"""

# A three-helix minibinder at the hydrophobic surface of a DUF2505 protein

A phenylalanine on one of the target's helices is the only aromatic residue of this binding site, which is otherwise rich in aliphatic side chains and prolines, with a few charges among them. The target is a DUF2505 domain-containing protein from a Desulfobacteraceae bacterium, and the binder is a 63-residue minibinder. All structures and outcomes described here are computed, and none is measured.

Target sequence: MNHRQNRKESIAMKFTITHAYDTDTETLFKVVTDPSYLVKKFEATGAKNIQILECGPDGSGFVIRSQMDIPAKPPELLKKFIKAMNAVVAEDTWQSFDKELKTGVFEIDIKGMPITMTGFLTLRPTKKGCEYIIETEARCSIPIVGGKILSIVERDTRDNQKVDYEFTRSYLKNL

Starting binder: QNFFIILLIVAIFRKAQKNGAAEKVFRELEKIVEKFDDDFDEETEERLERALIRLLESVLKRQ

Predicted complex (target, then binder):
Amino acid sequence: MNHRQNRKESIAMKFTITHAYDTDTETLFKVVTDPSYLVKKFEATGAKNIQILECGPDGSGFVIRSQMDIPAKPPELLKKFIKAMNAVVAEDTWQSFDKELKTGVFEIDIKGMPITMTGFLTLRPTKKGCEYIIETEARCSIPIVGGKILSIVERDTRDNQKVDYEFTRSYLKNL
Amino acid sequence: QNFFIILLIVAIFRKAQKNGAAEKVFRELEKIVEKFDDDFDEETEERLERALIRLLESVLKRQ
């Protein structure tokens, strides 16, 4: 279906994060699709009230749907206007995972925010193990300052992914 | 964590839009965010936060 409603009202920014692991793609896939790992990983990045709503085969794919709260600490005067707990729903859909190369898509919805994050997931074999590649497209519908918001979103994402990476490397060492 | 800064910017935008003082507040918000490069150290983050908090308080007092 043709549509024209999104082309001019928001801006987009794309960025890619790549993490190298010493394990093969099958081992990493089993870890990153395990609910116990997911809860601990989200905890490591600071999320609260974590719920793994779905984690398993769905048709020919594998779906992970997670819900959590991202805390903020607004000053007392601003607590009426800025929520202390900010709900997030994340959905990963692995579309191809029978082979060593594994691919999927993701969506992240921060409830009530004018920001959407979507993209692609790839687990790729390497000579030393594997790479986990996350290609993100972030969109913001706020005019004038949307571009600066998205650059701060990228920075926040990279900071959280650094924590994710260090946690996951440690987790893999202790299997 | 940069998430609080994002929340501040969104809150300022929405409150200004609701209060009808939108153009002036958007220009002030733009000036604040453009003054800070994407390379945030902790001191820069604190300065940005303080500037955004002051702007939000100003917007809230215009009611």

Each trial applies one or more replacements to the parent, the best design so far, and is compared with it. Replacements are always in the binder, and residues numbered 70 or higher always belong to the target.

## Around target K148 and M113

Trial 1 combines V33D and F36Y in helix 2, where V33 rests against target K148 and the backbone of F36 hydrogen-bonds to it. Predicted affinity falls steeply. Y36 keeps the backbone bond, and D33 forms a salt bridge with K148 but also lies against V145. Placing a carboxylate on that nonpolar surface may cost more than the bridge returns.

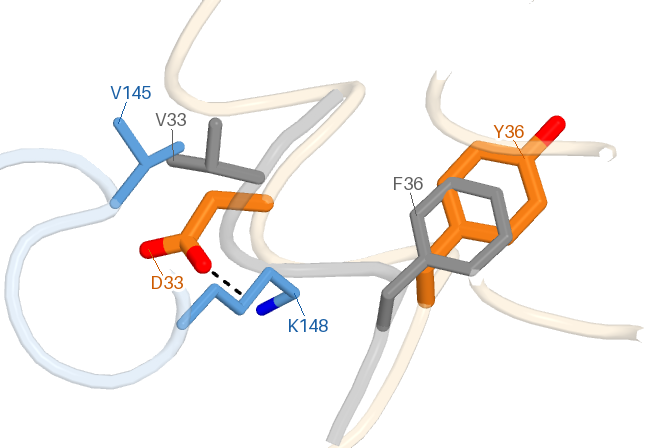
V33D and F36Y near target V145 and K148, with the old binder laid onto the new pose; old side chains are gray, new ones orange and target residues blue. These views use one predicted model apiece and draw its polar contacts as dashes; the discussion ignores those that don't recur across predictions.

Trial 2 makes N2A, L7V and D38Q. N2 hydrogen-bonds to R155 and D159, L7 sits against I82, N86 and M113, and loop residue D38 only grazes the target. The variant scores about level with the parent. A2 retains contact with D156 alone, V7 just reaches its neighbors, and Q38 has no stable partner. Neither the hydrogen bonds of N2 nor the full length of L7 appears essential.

"""
"""

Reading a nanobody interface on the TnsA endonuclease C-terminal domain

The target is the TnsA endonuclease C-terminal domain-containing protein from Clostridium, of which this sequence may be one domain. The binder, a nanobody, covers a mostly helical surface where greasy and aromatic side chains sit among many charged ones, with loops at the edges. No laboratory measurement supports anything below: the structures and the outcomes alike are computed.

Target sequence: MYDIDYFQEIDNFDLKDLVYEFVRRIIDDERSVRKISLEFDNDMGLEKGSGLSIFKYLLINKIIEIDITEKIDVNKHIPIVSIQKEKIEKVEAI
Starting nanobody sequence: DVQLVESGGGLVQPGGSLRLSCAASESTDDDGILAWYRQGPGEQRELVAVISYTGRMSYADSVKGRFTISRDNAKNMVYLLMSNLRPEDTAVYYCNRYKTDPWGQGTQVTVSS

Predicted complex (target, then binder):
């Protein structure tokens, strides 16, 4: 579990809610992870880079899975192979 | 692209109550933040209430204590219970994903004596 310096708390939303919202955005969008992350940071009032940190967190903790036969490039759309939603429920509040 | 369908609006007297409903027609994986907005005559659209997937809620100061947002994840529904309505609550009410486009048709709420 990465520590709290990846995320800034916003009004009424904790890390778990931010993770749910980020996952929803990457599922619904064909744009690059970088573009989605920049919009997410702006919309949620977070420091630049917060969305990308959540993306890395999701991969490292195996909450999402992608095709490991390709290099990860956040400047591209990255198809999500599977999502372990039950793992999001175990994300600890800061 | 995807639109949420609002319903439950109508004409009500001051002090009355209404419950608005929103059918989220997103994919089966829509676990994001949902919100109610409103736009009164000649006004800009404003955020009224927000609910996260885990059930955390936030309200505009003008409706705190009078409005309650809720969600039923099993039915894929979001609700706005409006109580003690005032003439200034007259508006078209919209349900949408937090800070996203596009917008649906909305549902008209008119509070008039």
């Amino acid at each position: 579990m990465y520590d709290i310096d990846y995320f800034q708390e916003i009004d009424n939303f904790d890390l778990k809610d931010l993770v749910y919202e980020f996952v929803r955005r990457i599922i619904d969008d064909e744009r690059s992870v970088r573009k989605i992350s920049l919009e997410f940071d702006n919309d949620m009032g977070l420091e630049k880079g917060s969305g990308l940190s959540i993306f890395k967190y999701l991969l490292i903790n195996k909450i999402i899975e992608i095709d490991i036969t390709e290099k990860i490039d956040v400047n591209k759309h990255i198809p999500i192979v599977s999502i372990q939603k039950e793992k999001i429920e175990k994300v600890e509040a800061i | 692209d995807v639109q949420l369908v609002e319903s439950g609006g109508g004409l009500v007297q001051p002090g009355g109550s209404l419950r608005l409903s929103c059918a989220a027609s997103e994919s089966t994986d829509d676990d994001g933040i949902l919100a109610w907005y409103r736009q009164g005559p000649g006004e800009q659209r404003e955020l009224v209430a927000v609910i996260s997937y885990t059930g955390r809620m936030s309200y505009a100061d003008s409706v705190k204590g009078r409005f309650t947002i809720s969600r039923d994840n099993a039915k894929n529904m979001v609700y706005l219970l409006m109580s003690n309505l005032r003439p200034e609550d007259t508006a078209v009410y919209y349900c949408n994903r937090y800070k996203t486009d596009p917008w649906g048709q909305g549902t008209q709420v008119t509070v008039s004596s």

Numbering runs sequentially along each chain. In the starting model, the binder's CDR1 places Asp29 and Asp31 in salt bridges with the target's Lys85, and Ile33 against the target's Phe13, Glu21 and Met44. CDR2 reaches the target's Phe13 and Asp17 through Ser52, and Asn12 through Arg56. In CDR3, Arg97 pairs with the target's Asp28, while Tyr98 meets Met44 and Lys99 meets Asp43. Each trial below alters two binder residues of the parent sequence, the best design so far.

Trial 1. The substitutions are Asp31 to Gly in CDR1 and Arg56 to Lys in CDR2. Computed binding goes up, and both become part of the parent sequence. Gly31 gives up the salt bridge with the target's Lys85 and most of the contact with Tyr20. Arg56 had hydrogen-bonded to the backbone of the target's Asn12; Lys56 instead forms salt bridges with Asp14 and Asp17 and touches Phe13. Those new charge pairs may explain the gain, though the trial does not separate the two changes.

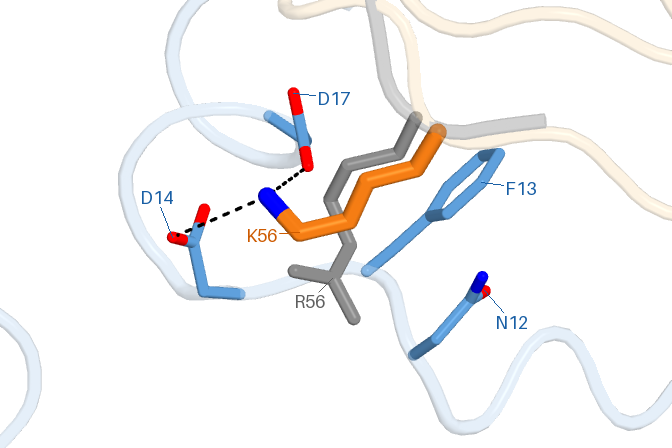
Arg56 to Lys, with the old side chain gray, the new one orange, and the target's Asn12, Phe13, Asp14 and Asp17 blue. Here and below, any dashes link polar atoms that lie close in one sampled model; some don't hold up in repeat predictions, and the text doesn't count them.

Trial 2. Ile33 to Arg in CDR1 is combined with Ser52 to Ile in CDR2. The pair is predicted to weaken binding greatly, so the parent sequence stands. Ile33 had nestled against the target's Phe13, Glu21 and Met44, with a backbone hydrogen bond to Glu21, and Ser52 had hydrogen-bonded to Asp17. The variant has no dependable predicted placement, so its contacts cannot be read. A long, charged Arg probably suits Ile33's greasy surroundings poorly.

"""
"""

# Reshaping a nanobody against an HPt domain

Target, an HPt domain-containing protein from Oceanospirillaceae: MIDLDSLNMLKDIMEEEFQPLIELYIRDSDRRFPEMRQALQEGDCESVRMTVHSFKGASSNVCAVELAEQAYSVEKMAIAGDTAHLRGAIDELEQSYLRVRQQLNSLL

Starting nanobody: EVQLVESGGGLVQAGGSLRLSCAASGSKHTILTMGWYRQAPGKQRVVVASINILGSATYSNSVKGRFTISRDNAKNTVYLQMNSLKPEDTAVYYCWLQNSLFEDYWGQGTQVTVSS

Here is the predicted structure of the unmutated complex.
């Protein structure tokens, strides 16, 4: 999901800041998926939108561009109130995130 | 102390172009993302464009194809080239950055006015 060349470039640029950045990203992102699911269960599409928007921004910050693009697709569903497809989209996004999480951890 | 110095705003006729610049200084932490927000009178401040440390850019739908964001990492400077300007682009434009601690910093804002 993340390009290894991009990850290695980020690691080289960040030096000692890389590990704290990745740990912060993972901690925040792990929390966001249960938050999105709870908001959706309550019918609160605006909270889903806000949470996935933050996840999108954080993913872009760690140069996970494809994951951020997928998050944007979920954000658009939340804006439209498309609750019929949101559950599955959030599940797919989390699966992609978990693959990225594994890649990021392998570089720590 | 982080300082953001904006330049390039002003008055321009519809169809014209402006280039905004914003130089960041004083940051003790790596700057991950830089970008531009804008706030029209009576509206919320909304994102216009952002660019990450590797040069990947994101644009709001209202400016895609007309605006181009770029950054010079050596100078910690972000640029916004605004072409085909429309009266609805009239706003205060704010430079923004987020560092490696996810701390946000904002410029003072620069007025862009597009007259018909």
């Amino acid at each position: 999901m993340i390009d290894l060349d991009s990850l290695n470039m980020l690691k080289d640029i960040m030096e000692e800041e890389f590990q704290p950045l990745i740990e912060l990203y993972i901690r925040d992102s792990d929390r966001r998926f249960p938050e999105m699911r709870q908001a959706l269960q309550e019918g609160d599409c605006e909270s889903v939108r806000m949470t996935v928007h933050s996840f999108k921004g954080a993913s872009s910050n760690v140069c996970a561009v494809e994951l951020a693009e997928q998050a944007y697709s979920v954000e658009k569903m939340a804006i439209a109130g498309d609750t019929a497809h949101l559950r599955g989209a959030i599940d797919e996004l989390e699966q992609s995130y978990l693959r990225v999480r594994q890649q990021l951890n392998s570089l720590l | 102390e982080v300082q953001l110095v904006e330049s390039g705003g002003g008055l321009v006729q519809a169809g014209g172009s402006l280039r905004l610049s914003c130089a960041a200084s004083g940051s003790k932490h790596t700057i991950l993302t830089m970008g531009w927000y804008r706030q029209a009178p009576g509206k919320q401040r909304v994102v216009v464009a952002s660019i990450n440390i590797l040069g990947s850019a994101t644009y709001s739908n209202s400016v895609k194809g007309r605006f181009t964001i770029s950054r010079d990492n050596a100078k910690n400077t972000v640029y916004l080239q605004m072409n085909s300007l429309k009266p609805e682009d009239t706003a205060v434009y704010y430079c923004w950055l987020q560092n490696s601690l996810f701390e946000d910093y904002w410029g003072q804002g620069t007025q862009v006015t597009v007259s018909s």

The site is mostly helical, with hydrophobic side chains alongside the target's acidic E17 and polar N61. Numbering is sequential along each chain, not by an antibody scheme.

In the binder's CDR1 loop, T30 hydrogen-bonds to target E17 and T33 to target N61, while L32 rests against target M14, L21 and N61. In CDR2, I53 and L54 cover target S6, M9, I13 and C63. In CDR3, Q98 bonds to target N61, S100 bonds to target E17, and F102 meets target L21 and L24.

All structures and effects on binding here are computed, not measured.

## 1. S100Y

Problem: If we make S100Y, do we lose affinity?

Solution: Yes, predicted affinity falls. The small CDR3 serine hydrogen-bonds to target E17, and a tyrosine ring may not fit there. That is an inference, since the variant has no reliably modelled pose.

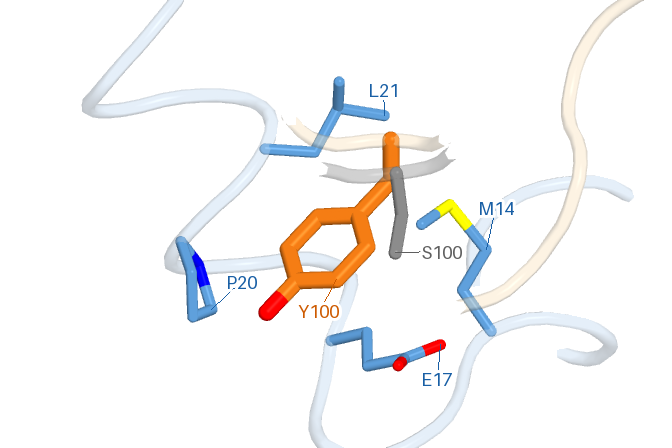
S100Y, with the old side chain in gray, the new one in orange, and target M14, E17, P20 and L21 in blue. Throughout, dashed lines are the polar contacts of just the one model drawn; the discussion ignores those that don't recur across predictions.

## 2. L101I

"""

WORK ITEM: Give back exactly the lines above that run from the one with "Numbering runs sequentially" to the one with "Trial 2. Ile33", including both, with the pictures left out.

WRITTEN ANSWER:
Numbering runs sequentially along each chain. In the starting model, the binder's CDR1 places Asp29 and Asp31 in salt bridges with the target's Lys85, and Ile33 against the target's Phe13, Glu21 and Met44. CDR2 reaches the target's Phe13 and Asp17 through Ser52, and Asn12 through Arg56. In CDR3, Arg97 pairs with the target's Asp28, while Tyr98 meets Met44 and Lys99 meets Asp43. Each trial below alters two binder residues of the parent sequence, the best design so far.

Trial 1. The substitutions are Asp31 to Gly in CDR1 and Arg56 to Lys in CDR2. Computed binding goes up, and both become part of the parent sequence. Gly31 gives up the salt bridge with the target's Lys85 and most of the contact with Tyr20. Arg56 had hydrogen-bonded to the backbone of the target's Asn12; Lys56 instead forms salt bridges with Asp14 and Asp17 and touches Phe13. Those new charge pairs may explain the gain, though the trial does not separate the two changes.

Arg56 to Lys, with the old side chain gray, the new one orange, and the target's Asn12, Phe13, Asp14 and Asp17 blue. Here and below, any dashes link polar atoms that lie close in one sampled model; some don't hold up in repeat predictions, and the text doesn't count them.

Trial 2. Ile33 to Arg in CDR1 is combined with Ser52 to Ile in CDR2. The pair is predicted to weaken binding greatly, so the parent sequence stands. Ile33 had nestled against the target's Phe13, Glu21 and Met44, with a backbone hydrogen bond to Glu21, and Ser52 had hydrogen-bonded to Asp17. The variant has no dependable predicted placement, so its contacts cannot be read. A long, charged Arg probably suits Ile33's greasy surroundings poorly.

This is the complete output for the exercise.